В общем, были зёрна. Но зёрен тех становилось всё меньше. К тому же Оса стал срывать выступления… И если первый раз он забыл слова и просто стоял (да нет, не просто стоял, покачивался) на сцене и музыканты спасали дело, то в туапсинском Дворце молодёжи он не смог выйти на сцену. Хотя за два часа до концерта он был трезв, похмелен, да. Ну попросил выпить пива. Выпил.

А потом всё покатилось… Ушёл Женя, Макс за ним. Надо пояснить – друзьями Осы они не были. Это были хорошие и правильные мальчики с музыкальным образованием. И надо сказать, с очень приличным… Оттого немного безумные, необычные Осиные стихи, обретая музыкальную причёсанность, звучали со сцены мощно и в то же время не разухабисто. Но, повторяю, друзьями Осы они не являлись. Другом его был я.

Я видел в Осе своё отражение. Видел то, кем я мог бы стать, если бы жизнь сложилась как-то иначе… Если бы хорошее во мне одержало верх. Как так? А вот как…

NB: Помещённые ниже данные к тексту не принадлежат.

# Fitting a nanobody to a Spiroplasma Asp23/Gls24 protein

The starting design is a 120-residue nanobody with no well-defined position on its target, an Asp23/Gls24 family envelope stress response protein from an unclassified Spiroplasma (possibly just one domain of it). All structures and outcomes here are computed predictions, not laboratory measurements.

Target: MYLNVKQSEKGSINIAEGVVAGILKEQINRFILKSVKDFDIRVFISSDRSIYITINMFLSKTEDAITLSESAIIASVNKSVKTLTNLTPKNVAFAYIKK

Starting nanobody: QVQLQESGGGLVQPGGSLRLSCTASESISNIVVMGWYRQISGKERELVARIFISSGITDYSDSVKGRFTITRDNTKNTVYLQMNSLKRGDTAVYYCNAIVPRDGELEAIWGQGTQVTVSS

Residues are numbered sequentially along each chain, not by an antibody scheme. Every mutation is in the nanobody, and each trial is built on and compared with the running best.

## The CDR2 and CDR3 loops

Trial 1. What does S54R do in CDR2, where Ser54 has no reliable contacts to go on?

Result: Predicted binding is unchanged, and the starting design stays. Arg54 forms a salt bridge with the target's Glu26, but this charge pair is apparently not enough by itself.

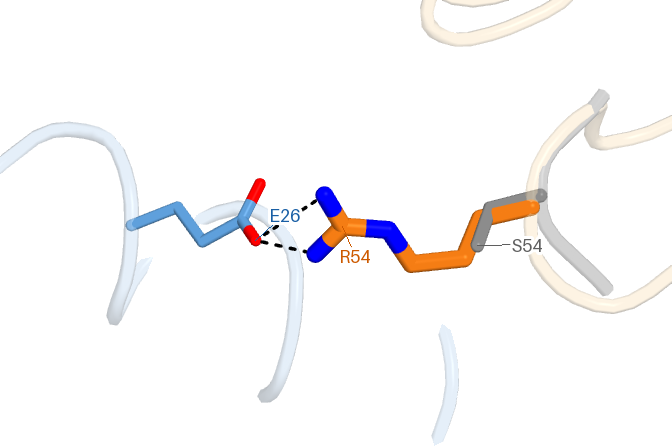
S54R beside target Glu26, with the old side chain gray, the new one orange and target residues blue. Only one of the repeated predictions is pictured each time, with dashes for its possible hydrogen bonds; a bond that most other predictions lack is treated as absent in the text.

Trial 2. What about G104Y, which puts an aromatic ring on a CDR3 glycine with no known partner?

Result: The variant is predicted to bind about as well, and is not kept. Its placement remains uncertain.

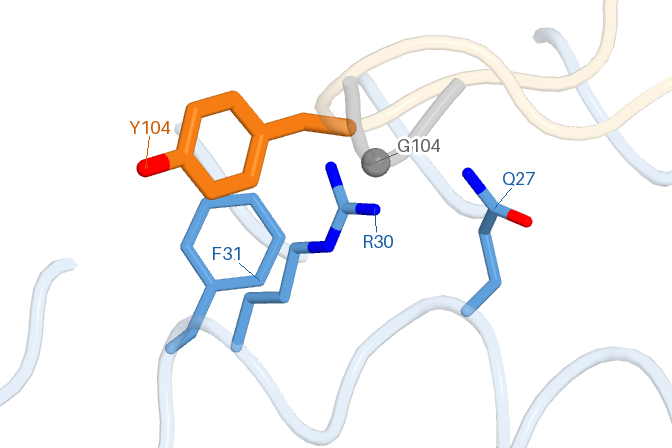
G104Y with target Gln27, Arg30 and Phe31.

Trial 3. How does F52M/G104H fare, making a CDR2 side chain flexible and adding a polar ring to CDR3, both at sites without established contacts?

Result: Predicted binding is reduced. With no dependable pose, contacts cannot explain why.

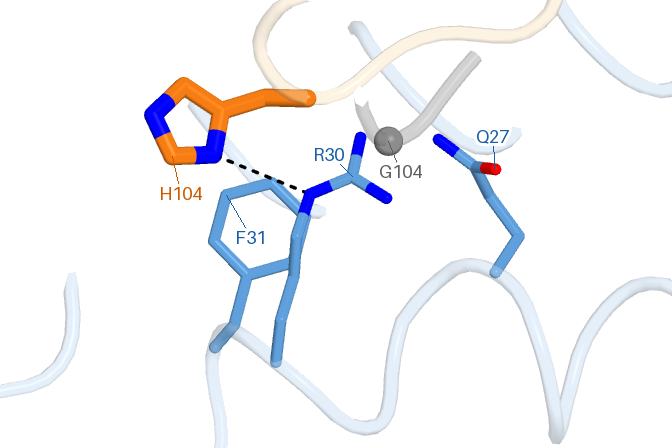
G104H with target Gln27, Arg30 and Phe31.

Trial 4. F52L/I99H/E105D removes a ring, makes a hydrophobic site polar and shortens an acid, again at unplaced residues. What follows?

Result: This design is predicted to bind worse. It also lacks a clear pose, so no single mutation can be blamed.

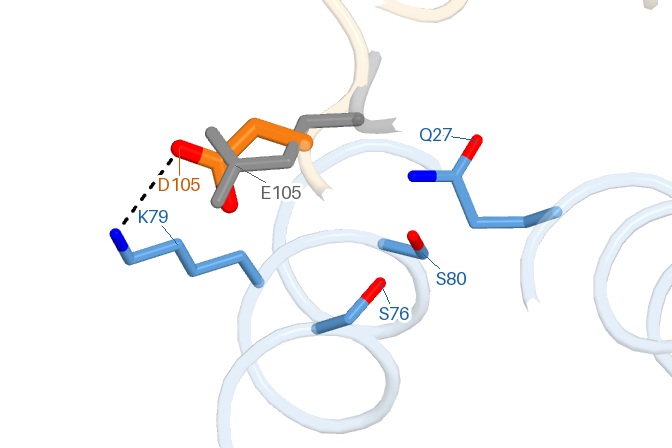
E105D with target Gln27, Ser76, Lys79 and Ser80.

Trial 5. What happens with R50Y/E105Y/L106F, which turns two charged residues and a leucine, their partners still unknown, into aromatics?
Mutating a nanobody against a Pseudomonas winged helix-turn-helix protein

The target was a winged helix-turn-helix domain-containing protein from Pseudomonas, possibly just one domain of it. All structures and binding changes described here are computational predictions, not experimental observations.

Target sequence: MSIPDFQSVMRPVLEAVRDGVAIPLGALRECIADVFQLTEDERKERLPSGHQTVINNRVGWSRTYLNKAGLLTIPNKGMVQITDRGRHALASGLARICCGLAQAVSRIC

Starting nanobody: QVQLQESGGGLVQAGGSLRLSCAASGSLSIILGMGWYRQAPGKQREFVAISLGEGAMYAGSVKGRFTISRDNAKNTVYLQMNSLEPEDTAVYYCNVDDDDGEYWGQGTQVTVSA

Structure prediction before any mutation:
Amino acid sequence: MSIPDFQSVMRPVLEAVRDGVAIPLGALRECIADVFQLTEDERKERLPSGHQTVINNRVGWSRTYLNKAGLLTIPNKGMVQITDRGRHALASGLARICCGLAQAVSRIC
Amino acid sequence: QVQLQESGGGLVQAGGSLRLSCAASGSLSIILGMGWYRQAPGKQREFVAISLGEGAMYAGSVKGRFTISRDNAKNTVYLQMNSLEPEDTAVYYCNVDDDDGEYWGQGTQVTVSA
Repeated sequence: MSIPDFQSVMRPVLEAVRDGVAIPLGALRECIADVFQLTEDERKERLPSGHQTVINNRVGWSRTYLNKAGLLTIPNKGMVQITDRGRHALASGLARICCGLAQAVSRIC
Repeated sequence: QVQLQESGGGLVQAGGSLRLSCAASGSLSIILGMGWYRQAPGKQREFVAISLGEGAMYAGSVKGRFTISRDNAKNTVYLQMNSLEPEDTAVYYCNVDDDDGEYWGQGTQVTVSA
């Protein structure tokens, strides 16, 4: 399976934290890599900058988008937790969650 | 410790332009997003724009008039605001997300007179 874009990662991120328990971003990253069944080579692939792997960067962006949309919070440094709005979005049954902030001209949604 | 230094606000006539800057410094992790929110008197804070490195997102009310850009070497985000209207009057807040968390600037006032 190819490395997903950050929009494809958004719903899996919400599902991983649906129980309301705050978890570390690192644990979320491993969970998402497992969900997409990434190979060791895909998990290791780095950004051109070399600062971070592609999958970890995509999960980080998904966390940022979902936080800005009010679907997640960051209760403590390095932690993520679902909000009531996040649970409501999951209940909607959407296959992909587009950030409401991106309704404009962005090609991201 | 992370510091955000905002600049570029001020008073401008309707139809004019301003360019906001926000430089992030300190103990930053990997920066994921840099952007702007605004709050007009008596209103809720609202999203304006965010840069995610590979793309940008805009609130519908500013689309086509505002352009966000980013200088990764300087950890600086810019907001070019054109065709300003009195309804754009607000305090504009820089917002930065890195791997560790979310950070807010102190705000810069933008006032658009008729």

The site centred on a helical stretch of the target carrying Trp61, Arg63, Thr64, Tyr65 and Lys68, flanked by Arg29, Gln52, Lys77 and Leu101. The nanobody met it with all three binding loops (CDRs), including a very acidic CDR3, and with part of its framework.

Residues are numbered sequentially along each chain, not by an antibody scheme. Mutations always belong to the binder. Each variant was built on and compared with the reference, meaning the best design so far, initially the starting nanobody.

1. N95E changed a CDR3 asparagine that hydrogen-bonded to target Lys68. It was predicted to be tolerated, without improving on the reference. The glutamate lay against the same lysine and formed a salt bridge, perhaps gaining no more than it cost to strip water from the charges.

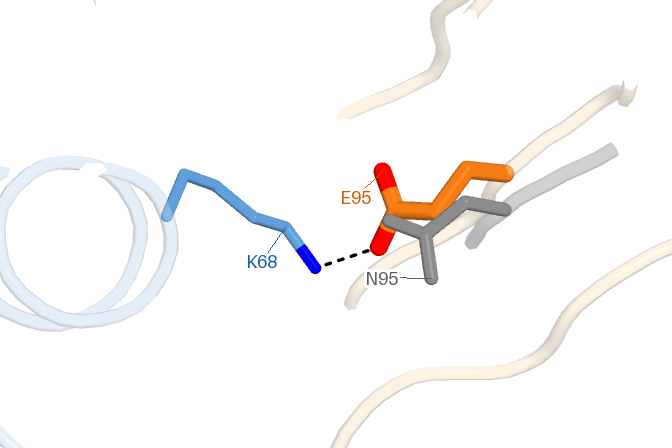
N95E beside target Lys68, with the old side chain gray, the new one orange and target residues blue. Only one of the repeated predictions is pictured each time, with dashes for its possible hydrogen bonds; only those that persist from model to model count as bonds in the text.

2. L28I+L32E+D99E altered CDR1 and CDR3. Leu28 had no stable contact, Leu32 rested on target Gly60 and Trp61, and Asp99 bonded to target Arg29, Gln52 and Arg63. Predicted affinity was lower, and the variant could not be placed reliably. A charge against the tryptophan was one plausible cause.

Сидели как-то вечером с Осой на берегу М-ской… В начале знакомства. Весна, вино… Воля. Я его спросил:

– Слушай, Оса… Почему ты себе никого не заведёшь?

– У меня есть Дейзи…

Дейзи – это собака. Мохнатая и подслеповатая, вся в репьях и колтунах собака.

– Оса, – взмолился я, – я о бабах…

Он помолчал, пожевал травинку… Сплюнул.

– Я влюблён, – коротко ответил он, рассчитывая на то, что смешным мне это не покажется. Расчёт оказался неверен, но у меня хватило такта не рассмеяться.

– А она? – спросил я через паузу. Я дал взгляду Осы паузу. Взгляд серьёзно скользил по зелени холмов на том берегу.

– Она? – переспросил он, будто не услышал. И вдруг выдал: – Она – ангел!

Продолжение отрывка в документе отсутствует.